▶ What you should do:
All lines holding the word "Problem" are to be copied from the records beneath.

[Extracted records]
※ ※ ※

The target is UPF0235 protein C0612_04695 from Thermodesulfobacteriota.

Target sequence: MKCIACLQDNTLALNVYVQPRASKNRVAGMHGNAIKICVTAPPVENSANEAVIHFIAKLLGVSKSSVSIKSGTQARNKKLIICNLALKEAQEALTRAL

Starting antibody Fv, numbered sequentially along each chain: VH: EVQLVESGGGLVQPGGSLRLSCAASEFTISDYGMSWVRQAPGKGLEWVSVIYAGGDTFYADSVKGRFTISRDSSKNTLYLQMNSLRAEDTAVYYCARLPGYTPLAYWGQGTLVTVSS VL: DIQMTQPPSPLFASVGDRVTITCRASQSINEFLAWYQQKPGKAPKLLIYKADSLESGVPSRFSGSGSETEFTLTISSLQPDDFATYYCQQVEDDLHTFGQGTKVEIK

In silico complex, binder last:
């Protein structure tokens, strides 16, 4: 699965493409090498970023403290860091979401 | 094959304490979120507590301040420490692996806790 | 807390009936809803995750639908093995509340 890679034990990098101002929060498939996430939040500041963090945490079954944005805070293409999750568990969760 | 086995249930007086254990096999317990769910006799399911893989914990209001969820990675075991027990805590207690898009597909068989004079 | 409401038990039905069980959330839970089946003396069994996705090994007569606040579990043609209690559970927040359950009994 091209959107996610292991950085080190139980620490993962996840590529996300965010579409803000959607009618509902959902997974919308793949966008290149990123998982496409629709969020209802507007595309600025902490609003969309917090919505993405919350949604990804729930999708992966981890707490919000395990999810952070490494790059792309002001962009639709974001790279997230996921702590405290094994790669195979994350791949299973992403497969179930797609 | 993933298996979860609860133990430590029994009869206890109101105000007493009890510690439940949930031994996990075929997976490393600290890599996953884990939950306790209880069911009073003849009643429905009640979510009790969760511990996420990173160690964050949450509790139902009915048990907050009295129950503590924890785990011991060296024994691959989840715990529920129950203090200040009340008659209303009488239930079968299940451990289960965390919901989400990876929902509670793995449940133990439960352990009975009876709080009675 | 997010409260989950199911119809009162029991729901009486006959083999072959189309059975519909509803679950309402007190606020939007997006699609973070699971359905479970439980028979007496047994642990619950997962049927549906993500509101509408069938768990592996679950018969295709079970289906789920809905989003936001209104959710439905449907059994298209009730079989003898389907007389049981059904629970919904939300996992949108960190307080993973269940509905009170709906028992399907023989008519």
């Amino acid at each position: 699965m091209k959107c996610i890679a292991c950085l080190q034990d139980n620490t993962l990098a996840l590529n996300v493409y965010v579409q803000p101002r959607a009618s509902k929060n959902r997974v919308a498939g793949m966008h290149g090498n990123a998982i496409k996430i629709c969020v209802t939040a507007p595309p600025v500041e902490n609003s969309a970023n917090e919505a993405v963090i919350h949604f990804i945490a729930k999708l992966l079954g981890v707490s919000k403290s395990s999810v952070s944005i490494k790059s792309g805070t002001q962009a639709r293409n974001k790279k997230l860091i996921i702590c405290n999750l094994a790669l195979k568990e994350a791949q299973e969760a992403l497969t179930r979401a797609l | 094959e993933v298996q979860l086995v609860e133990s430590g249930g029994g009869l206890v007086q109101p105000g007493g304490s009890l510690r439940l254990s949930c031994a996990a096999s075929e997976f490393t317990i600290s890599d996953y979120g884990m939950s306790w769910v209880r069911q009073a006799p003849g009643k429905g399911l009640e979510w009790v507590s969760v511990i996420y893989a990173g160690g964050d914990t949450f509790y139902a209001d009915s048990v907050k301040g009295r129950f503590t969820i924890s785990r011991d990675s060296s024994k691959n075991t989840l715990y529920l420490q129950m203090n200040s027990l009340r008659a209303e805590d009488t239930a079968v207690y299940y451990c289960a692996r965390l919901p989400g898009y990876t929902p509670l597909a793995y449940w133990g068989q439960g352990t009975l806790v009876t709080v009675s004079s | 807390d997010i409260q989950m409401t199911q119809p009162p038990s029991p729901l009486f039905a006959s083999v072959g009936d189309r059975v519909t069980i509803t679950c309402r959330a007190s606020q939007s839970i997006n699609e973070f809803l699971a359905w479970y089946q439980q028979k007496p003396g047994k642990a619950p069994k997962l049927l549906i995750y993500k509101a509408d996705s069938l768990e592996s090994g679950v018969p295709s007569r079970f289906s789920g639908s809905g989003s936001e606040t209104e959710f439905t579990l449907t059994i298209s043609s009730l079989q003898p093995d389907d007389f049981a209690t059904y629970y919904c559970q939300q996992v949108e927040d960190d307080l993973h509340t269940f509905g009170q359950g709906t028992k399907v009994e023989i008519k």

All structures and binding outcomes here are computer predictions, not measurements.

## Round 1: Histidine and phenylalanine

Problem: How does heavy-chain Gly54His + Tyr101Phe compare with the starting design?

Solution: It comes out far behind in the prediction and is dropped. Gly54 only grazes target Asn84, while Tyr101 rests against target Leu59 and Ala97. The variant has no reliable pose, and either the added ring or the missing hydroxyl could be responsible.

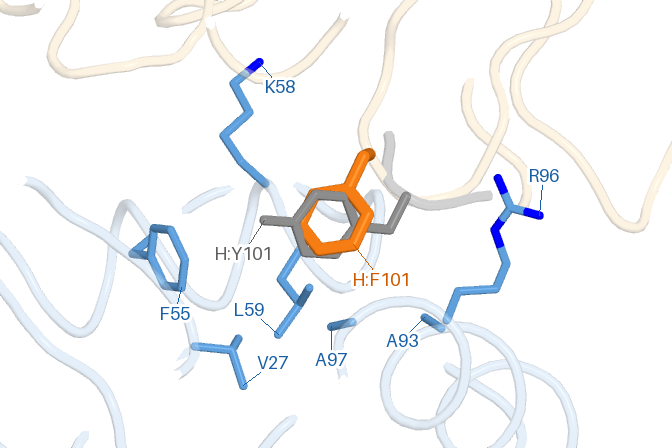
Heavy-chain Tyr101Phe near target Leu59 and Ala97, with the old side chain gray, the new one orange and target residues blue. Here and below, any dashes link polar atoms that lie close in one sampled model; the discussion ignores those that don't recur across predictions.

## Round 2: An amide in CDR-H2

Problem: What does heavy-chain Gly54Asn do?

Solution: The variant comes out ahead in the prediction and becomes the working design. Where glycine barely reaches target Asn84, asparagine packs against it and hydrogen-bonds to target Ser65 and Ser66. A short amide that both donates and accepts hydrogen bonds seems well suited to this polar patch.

※ ※ ※

▶ Answer below:
Problem: How does heavy-chain Gly54His + Tyr101Phe compare with the starting design?
Problem: What does heavy-chain Gly54Asn do?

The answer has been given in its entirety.